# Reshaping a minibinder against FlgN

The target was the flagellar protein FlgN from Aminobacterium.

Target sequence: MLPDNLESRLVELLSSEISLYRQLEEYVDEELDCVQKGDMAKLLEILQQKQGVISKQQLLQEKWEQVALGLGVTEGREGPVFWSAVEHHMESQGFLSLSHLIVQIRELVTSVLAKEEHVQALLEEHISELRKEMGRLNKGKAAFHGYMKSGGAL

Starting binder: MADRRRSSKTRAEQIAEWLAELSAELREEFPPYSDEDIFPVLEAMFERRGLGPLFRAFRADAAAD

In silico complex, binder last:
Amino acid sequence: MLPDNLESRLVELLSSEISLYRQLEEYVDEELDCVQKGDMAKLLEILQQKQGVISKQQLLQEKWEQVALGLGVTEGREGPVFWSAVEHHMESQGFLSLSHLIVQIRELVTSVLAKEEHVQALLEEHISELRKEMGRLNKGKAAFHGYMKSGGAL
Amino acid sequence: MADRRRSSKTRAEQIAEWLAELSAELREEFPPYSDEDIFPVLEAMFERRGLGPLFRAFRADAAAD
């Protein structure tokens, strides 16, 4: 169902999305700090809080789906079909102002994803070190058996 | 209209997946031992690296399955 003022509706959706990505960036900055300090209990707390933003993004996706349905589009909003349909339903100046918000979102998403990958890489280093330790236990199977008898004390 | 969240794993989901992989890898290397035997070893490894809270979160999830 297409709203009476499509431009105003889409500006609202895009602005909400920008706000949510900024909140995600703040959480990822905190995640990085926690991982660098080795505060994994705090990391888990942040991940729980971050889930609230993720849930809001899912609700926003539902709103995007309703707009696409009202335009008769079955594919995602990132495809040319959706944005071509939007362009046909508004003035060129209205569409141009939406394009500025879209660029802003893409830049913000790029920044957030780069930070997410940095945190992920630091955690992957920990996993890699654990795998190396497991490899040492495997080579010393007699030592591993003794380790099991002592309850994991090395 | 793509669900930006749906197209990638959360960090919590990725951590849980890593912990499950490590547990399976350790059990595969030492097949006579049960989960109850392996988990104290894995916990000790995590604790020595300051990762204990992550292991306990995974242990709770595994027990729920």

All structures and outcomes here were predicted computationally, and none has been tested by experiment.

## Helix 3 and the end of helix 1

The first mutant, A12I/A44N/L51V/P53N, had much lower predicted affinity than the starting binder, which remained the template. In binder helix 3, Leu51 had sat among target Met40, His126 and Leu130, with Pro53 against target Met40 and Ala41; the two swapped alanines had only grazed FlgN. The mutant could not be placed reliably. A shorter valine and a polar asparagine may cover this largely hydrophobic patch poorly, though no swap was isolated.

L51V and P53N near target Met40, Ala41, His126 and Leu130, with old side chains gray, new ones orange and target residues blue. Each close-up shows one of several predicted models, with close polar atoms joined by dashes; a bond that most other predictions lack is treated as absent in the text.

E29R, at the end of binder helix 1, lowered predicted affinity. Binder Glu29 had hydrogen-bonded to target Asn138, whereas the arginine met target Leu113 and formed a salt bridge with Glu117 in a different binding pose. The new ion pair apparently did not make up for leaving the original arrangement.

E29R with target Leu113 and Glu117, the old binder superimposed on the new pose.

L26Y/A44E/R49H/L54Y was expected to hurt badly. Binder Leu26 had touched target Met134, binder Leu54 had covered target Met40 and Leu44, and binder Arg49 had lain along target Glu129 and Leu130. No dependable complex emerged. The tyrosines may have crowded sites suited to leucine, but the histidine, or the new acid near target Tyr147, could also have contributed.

==*==

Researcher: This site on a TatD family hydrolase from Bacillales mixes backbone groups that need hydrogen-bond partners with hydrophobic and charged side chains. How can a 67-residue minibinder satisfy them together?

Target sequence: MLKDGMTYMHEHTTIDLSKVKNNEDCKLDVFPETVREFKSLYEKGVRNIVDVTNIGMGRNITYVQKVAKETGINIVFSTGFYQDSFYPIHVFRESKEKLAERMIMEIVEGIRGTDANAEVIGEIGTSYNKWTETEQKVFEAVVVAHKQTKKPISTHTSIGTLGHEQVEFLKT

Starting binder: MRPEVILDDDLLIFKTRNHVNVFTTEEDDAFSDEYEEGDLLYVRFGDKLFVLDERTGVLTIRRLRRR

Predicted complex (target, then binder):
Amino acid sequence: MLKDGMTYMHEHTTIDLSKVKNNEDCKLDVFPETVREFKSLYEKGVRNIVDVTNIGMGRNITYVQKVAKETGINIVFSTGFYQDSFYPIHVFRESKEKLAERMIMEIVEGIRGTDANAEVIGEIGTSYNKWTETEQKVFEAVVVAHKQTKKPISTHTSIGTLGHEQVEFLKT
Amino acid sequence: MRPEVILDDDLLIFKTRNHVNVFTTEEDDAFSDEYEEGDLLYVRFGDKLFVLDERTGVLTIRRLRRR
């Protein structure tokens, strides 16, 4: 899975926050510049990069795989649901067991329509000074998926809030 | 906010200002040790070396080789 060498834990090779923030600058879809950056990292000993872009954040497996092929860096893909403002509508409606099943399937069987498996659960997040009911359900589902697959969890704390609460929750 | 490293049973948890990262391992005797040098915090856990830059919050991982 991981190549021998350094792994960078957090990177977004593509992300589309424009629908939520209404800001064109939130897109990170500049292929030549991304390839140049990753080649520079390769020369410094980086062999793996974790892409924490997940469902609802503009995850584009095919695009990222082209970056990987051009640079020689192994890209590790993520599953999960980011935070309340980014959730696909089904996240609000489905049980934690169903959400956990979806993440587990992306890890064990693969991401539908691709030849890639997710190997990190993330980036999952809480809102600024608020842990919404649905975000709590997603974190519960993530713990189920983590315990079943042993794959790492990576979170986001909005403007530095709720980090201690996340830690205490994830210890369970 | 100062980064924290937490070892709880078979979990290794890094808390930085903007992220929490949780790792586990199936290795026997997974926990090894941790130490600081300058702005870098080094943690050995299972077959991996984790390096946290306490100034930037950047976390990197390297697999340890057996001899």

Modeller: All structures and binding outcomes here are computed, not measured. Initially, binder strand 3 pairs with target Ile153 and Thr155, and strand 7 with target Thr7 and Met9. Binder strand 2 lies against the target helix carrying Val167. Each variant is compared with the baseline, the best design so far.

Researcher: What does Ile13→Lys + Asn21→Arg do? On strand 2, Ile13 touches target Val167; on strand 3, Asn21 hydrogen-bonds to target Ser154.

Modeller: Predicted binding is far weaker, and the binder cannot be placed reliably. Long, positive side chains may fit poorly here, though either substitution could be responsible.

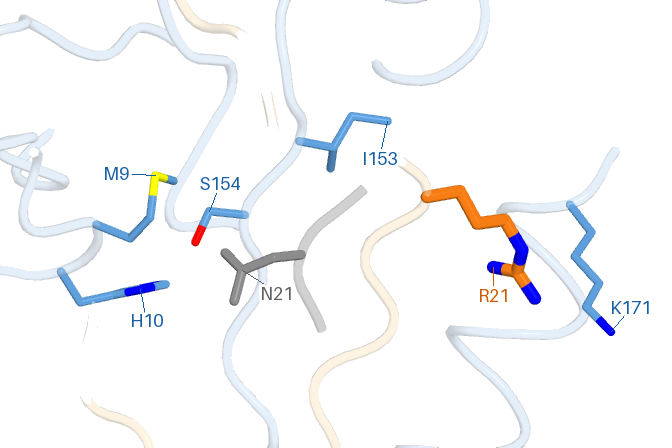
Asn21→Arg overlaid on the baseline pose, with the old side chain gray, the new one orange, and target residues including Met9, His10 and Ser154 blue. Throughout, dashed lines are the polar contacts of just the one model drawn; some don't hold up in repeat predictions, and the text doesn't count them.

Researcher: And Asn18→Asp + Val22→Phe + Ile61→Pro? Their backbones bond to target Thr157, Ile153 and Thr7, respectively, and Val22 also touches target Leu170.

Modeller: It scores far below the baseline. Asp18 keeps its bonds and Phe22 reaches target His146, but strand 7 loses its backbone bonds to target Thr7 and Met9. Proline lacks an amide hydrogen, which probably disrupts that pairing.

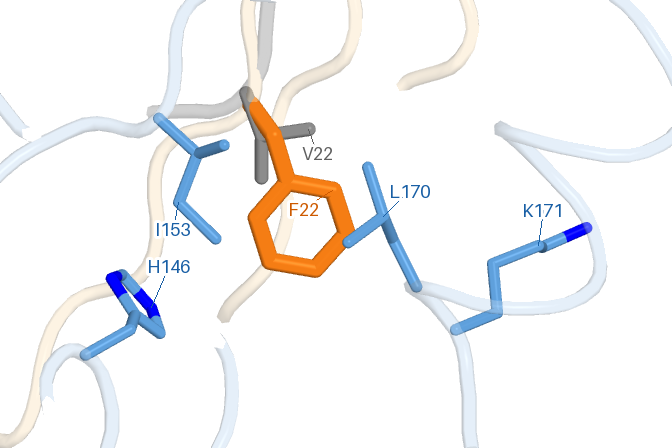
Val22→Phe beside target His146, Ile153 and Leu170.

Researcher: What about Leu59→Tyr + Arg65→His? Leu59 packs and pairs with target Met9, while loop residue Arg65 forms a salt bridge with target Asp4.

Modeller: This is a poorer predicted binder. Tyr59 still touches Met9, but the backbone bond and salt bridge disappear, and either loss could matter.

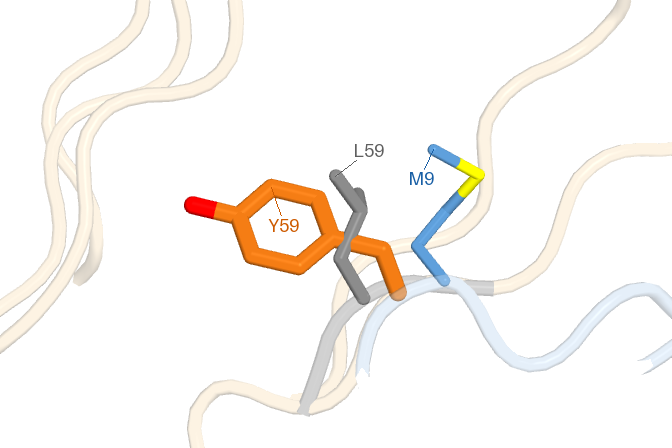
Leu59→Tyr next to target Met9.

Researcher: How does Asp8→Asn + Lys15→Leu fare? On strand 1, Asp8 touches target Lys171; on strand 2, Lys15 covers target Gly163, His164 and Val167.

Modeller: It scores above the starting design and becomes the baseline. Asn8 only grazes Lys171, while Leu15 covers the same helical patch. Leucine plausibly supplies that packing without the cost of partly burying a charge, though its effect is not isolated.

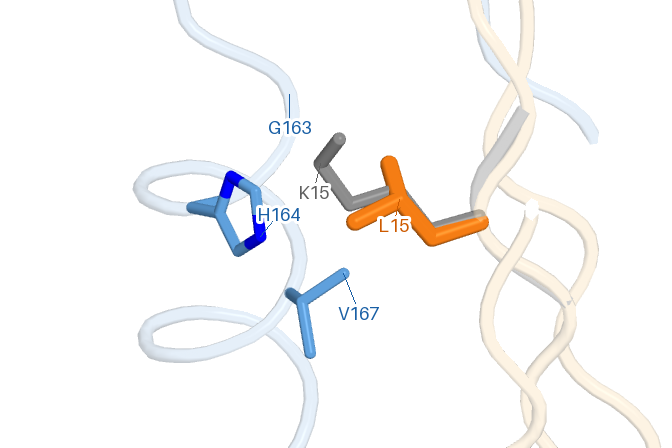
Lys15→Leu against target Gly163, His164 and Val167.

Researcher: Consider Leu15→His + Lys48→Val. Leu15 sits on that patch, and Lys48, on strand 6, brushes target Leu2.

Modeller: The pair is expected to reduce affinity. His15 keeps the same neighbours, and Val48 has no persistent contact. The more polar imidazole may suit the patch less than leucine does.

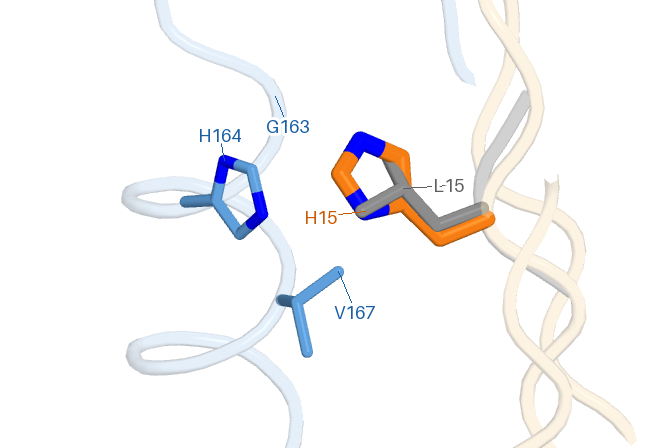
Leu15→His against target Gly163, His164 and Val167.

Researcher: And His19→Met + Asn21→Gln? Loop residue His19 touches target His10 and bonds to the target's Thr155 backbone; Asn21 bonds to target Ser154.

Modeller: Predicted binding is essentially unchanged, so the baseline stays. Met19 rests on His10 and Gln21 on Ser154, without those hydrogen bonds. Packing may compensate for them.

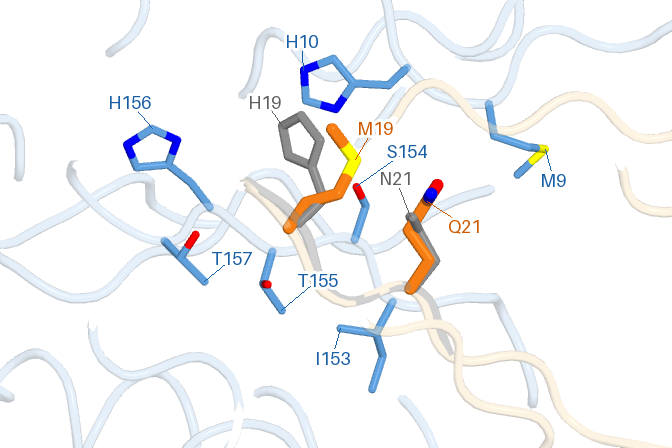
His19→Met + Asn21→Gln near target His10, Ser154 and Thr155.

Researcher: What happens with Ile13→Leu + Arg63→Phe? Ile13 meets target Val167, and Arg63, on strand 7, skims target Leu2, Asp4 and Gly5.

==*==

§ **EXERCISE OBJECTIVE**
Both end lines included, restate word for word the lines above from the line with "Researcher: How does" to the line with "Modeller: It scores above", and nothing else.

§ **FINISHED EXERCISE**
Researcher: How does Asp8→Asn + Lys15→Leu fare? On strand 1, Asp8 touches target Lys171; on strand 2, Lys15 covers target Gly163, His164 and Val167.

Modeller: It scores above the starting design and becomes the baseline. Asn8 only grazes Lys171, while Leu15 covers the same helical patch. Leucine plausibly supplies that packing without the cost of partly burying a charge, though its effect is not isolated.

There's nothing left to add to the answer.